Task instructions:
Copy out, exactly, the first line of the entries below and every line after it through the one containing "A glutamine, able".

+++

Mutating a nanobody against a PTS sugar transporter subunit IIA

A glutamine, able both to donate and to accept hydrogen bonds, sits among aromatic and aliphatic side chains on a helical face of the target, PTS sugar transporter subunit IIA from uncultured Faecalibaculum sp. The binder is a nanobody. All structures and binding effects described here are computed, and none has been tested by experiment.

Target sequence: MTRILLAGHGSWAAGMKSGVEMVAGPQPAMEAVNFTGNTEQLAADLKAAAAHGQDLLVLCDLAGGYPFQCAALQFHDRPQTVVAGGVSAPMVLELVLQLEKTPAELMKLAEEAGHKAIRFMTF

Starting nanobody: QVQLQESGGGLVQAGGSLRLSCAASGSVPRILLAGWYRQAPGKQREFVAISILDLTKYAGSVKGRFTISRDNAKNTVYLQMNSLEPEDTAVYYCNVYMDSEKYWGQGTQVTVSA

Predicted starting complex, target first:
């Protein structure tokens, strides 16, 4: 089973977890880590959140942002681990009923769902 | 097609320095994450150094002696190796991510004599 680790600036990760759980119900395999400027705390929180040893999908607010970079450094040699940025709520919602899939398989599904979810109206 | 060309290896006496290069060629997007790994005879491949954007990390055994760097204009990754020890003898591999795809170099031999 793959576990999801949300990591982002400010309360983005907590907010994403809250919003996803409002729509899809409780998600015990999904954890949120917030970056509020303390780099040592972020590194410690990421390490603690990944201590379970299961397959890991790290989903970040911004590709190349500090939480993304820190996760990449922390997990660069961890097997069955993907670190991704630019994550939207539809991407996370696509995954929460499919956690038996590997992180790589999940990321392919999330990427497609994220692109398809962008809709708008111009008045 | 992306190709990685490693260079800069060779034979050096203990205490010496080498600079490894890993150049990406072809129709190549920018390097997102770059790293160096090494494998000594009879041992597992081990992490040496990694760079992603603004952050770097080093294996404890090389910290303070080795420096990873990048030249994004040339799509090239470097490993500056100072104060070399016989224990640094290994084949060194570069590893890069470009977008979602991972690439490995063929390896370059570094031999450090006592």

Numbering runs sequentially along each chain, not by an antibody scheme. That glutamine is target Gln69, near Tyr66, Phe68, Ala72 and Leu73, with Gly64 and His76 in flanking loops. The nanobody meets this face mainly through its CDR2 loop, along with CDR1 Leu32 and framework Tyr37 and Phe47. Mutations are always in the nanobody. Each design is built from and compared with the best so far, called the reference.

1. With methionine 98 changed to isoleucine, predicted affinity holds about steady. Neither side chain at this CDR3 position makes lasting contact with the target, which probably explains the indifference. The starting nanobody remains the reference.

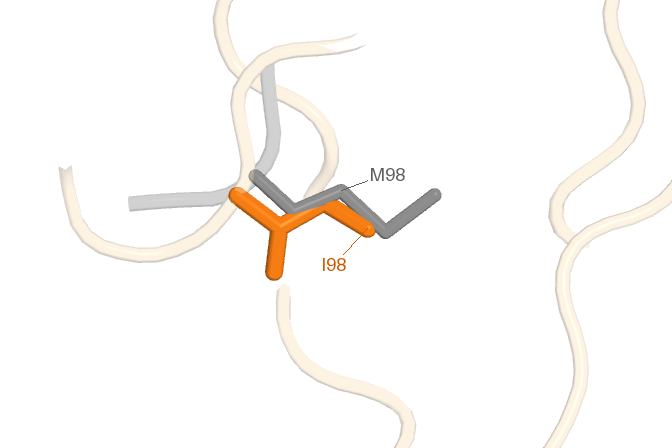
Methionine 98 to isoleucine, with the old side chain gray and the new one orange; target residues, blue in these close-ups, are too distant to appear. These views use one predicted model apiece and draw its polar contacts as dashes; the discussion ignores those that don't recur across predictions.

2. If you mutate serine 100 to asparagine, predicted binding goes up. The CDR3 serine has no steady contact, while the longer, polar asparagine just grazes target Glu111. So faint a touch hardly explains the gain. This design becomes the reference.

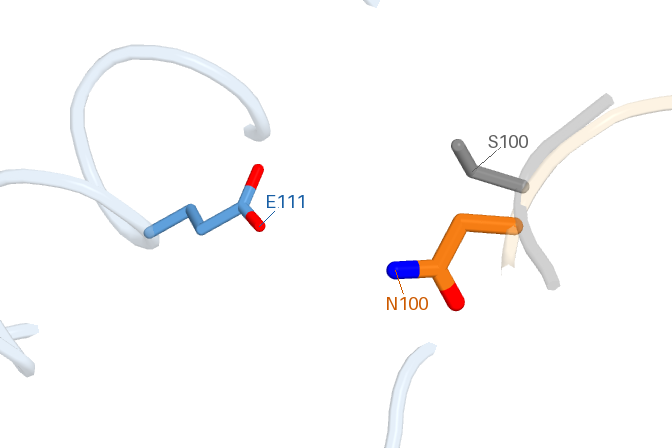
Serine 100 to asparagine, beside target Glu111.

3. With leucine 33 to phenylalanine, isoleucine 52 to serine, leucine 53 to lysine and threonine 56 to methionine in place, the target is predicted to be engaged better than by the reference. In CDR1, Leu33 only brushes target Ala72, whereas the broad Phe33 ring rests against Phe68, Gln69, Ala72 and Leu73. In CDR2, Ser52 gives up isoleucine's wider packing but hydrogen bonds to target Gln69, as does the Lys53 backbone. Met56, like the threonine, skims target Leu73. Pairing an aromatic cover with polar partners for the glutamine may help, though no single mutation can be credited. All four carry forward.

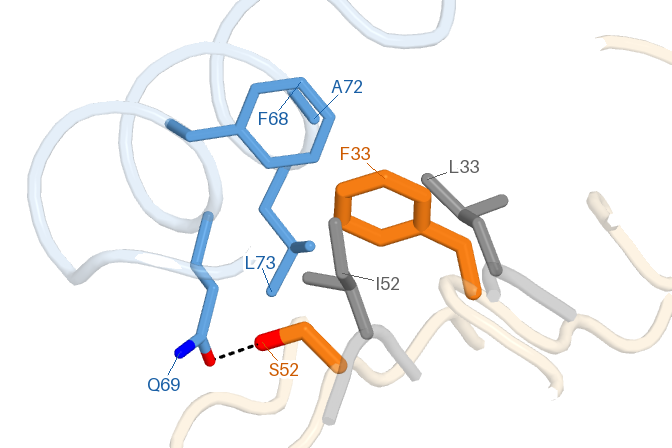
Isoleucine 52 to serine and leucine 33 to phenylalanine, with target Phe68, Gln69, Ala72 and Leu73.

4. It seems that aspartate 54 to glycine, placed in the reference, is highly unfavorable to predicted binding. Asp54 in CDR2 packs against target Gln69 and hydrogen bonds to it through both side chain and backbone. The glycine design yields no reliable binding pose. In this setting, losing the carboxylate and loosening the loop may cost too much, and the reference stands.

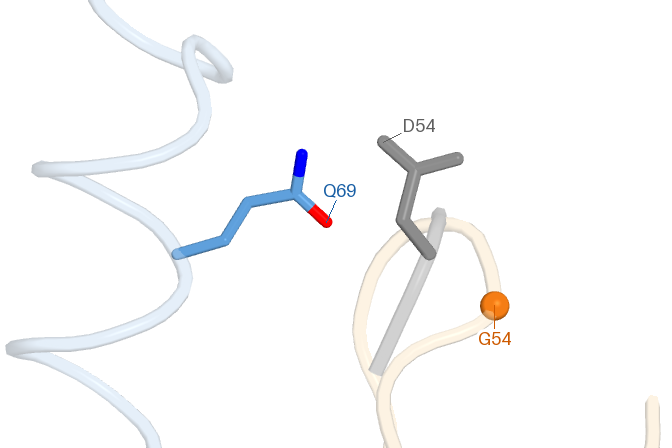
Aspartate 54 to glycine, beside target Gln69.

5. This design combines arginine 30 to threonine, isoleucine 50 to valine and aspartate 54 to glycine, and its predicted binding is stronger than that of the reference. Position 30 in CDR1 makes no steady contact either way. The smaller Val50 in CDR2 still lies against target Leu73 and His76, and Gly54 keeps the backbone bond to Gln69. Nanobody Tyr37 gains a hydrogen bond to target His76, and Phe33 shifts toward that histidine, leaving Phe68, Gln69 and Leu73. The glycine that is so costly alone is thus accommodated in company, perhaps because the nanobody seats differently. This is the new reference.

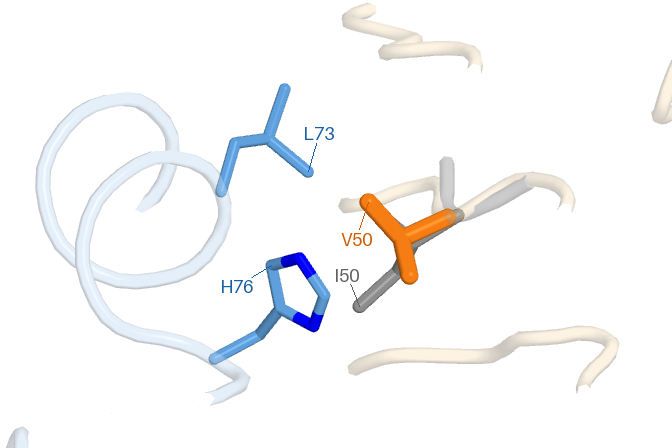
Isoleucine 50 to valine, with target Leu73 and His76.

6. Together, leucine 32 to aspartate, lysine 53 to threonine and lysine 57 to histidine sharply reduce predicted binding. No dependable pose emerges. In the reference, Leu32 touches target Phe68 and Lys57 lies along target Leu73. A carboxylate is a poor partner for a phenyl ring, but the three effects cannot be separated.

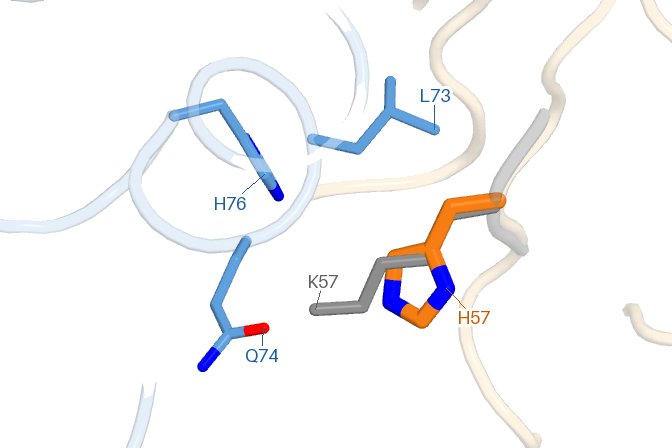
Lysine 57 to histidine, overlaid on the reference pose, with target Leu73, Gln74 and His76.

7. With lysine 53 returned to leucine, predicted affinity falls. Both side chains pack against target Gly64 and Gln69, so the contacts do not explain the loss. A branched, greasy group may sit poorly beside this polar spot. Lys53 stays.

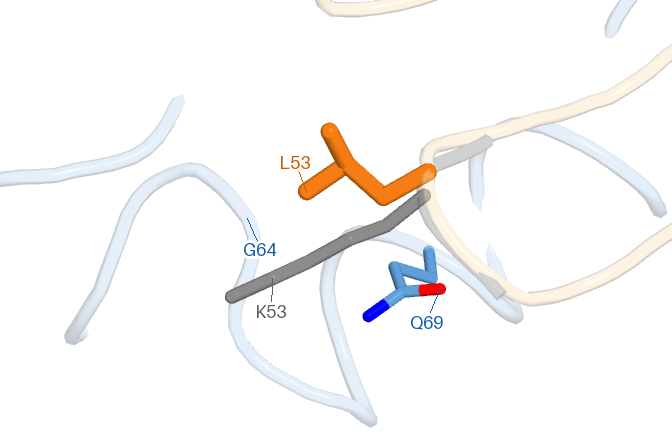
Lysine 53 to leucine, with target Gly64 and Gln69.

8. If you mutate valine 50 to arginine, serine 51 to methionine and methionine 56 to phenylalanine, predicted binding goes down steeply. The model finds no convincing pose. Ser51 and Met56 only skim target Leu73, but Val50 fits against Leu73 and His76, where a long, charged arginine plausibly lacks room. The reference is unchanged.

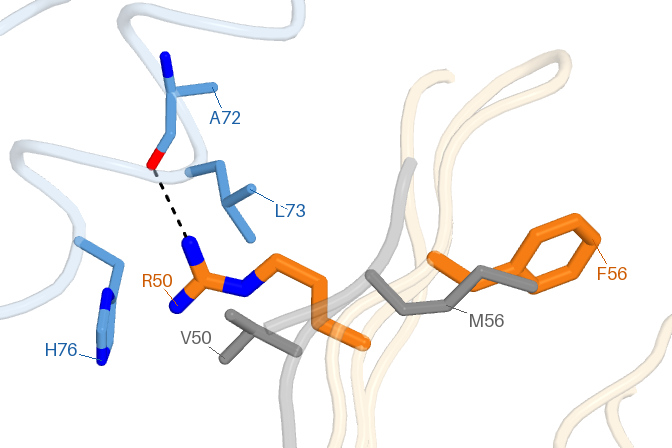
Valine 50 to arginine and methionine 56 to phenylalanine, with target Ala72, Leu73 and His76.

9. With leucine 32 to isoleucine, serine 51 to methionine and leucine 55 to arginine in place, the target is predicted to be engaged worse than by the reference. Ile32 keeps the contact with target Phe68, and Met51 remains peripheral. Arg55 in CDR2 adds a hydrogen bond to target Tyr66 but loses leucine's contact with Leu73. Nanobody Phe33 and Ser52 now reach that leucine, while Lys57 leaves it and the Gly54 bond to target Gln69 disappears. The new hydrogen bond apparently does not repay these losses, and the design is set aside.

+++

Answer space:
Mutating a nanobody against a PTS sugar transporter subunit IIA

A glutamine, able both to donate and to accept hydrogen bonds, sits among aromatic and aliphatic side chains on a helical face of the target, PTS sugar transporter subunit IIA from uncultured Faecalibaculum sp. The binder is a nanobody. All structures and binding effects described here are computed, and none has been tested by experiment.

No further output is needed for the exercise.